The Government argues that the facts here are distinguishable from those in Chadwick and that under United States v. Edwards, 415 U.S. 800, 94 S.Ct. 1234, 39 L.Ed.2d 771 (1974) the search should be upheld. We prefer not to take any position on this question, but rather rest our affirmance here on the ground that Chadwick is not to be applied retroactively. The Fifth Circuit has previously so held in United States v. Montgomery, 558 F.2d 311 (1977). In United States v. Peltier, 422 U.S. 531, 535, 95 S.Ct. 2313, 45 L.Ed.2d 374 (1975), Mr. Justice Rehnquist pointed out that where the retroactivity problem has been raised in exclusionary rule situations, the Court has determined that the new constitutional principle should be applied only prospectively.
The teaching of the retroactivity cases is that if the law enforcement officers reasonably believed in good faith that evidence they had seized was admissible at trial, the "imperative of judicial integrity" is not offended by the introduction into evidence of that material even if decisions subsequent to the search or seizure have broadened the exclusionary rule to encompass evidence seized in that manner.

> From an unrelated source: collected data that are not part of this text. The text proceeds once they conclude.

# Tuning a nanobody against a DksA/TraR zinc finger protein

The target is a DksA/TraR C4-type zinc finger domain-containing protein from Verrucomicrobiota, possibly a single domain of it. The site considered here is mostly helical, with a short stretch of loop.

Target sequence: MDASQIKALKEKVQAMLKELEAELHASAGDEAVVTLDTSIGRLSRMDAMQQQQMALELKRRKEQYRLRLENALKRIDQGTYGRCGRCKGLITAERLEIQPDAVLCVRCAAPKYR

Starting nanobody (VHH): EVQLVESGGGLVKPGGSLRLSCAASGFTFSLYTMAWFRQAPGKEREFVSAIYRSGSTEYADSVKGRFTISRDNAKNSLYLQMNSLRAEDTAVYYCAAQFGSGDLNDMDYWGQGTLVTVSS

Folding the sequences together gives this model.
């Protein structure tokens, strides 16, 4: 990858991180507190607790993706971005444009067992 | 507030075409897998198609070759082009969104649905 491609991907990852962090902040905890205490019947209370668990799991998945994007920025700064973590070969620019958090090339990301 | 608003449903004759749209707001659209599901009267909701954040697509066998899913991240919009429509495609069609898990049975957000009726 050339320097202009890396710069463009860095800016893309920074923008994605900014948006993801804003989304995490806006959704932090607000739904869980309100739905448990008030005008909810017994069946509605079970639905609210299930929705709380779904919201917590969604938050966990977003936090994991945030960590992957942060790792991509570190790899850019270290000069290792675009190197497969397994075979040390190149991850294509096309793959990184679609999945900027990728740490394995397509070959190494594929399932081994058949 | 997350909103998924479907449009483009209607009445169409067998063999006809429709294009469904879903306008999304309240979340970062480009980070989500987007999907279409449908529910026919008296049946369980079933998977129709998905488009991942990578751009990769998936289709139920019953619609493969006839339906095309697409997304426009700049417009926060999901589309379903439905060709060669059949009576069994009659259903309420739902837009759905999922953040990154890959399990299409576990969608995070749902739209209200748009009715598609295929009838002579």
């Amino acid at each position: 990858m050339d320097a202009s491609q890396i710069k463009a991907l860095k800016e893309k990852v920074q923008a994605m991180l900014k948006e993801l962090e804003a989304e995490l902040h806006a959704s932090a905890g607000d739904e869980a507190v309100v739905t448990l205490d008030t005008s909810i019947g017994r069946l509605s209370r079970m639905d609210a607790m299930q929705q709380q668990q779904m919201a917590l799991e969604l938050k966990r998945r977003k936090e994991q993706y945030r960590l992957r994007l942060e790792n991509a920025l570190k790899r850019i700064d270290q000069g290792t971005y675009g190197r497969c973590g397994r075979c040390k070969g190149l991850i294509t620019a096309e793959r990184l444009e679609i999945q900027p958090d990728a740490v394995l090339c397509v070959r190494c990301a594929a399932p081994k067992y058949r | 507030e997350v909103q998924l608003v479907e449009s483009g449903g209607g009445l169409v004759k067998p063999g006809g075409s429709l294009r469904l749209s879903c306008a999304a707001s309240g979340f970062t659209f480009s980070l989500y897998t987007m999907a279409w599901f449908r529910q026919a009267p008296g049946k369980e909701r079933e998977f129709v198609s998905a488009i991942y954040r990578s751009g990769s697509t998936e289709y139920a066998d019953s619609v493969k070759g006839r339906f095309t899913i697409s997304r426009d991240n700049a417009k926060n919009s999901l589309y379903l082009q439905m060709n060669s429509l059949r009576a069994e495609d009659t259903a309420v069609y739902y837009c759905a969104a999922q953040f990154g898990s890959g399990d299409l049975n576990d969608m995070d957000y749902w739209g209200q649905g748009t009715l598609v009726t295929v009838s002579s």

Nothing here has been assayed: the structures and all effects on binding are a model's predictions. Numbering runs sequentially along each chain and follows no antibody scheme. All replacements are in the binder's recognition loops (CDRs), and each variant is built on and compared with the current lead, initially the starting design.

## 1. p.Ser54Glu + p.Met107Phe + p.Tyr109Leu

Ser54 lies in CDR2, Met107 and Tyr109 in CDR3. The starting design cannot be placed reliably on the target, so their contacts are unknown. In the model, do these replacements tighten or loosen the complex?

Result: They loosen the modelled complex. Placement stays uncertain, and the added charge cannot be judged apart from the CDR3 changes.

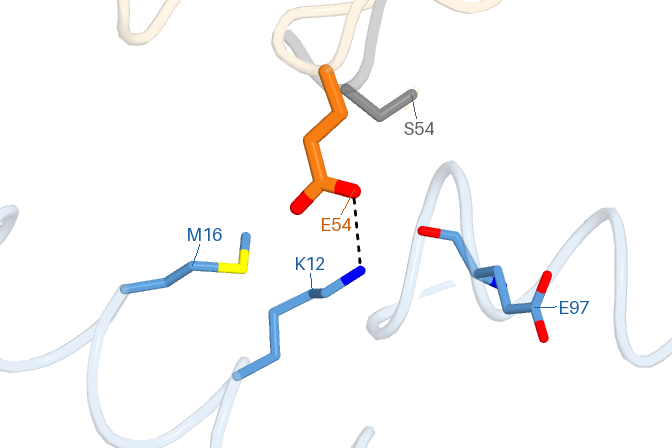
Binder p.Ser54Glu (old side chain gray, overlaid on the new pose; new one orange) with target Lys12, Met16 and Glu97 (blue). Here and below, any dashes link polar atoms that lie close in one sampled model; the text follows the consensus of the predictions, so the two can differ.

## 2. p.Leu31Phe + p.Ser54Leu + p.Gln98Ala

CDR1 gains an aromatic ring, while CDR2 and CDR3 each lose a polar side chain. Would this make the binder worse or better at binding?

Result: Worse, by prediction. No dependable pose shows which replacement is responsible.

Id. at 537, 95 S.Ct. at 2317.
Prior to Chadwick there was ample authority for the proposition that if a warrantless search of property could have been made at the time of the arrest, a subsequent warrantless search would also be valid. E. g., United States v. Chadwick, supra, 97 S.Ct. at 2488 n. 2 and cases cited therein (Blackmun, J. dissenting); United States v. Montgomery, supra, 558 F.2d at 312; United States v. Frankenberry, 387 F.2d 337, 339 (2d Cir. 1967); United States v. Caruso, 358 F.2d 184, 185 (2d Cir. 1966), cert. denied, 385 U.S. 862, 87 S.Ct. 116, 17 L.Ed.2d 88 (1966). See also United States v. Edwards, supra, 415 U.S. at 803, 94 S.Ct. at 1237. ("It is also plain that searches and seizures that could be made on the spot at the time of arrest may legally be conducted later when the accused arrives at the place of detention."). Indeed, the earlier affirmance of this panel from the bench evidences the degree to which this principle was accepted prior to Chadwick.

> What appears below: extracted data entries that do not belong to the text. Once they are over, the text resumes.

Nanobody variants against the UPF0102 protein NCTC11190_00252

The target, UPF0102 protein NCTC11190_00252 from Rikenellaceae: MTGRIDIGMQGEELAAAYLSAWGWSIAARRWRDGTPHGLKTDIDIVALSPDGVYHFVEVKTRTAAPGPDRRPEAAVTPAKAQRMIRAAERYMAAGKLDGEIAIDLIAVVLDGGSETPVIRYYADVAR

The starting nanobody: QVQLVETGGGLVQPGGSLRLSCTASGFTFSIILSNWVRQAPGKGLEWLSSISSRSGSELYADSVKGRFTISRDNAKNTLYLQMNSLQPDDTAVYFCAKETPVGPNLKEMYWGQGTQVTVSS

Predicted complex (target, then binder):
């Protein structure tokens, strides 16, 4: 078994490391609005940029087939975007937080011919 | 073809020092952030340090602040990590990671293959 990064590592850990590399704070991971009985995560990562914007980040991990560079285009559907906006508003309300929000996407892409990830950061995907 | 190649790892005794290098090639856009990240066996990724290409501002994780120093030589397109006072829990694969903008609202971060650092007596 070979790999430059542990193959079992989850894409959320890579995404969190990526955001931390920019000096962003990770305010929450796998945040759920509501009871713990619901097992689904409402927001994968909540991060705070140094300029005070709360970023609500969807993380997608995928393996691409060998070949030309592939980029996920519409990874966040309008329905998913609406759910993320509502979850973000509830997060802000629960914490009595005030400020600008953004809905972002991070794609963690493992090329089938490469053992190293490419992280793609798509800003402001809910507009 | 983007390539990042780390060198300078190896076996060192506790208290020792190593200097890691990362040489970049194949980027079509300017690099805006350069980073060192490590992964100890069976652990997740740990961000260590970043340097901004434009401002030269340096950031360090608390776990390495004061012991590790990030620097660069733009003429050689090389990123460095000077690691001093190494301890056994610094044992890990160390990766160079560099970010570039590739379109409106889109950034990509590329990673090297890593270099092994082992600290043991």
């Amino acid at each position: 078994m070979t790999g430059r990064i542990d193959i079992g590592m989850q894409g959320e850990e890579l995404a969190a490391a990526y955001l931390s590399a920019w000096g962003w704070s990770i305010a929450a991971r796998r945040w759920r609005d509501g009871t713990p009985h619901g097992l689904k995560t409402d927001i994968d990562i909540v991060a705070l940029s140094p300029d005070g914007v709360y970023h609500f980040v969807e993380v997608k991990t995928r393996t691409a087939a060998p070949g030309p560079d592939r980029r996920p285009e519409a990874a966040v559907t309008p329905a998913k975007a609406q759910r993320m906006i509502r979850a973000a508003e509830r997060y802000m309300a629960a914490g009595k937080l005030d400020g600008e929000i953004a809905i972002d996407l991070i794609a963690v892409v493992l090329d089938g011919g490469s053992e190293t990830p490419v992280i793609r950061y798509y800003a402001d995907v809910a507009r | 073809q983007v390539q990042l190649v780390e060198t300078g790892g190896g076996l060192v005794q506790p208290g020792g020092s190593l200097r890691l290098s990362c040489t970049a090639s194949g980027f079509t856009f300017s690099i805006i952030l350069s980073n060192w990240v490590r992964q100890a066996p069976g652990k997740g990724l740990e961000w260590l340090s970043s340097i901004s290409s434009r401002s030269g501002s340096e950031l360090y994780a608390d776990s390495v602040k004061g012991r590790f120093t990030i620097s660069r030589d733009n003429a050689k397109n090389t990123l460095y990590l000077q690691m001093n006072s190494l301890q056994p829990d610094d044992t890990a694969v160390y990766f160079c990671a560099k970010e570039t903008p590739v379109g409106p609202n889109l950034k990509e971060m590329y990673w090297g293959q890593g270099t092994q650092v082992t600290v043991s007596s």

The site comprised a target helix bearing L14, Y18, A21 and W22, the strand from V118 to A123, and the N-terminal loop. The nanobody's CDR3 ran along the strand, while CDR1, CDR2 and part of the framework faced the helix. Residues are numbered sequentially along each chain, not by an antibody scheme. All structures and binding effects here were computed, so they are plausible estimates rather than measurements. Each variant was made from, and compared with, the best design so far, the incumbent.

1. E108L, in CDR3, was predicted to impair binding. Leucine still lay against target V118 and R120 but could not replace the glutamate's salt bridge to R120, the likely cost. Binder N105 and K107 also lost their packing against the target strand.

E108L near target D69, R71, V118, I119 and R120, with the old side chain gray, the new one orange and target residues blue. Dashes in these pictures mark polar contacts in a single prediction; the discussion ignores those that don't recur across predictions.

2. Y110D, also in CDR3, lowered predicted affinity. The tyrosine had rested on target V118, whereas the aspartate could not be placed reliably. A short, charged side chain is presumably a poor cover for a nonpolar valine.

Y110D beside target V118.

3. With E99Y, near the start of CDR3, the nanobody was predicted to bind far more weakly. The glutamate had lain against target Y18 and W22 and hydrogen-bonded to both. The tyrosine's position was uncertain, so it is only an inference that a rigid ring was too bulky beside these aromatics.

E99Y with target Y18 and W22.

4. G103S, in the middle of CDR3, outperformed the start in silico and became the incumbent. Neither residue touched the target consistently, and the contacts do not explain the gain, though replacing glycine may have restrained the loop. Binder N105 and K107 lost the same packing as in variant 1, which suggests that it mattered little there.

In light of this precedent, the agents here were obviously acting in good faith in searching the box after the arrest, and previously evidence so obtained would have been admitted without hesitation. Hence, neither deterrence nor judicial integrity, the two purposes served by the exclusionary rule, is furthered by retroactive application. See United States v. Peltier, supra, 422 U.S. at 539, 95 S.Ct. 2313. The obvious burden on the administration of justice that would be created by retroactive application is another factor properly to be taken into consideration in denying Chadwick retroactive effect here. Stovall v. Denno, 388 U.S. 293, 297, 87 S.Ct. 1967, 18 L.Ed.2d 1199 (1967).
On rehearing we affirm for these reasons.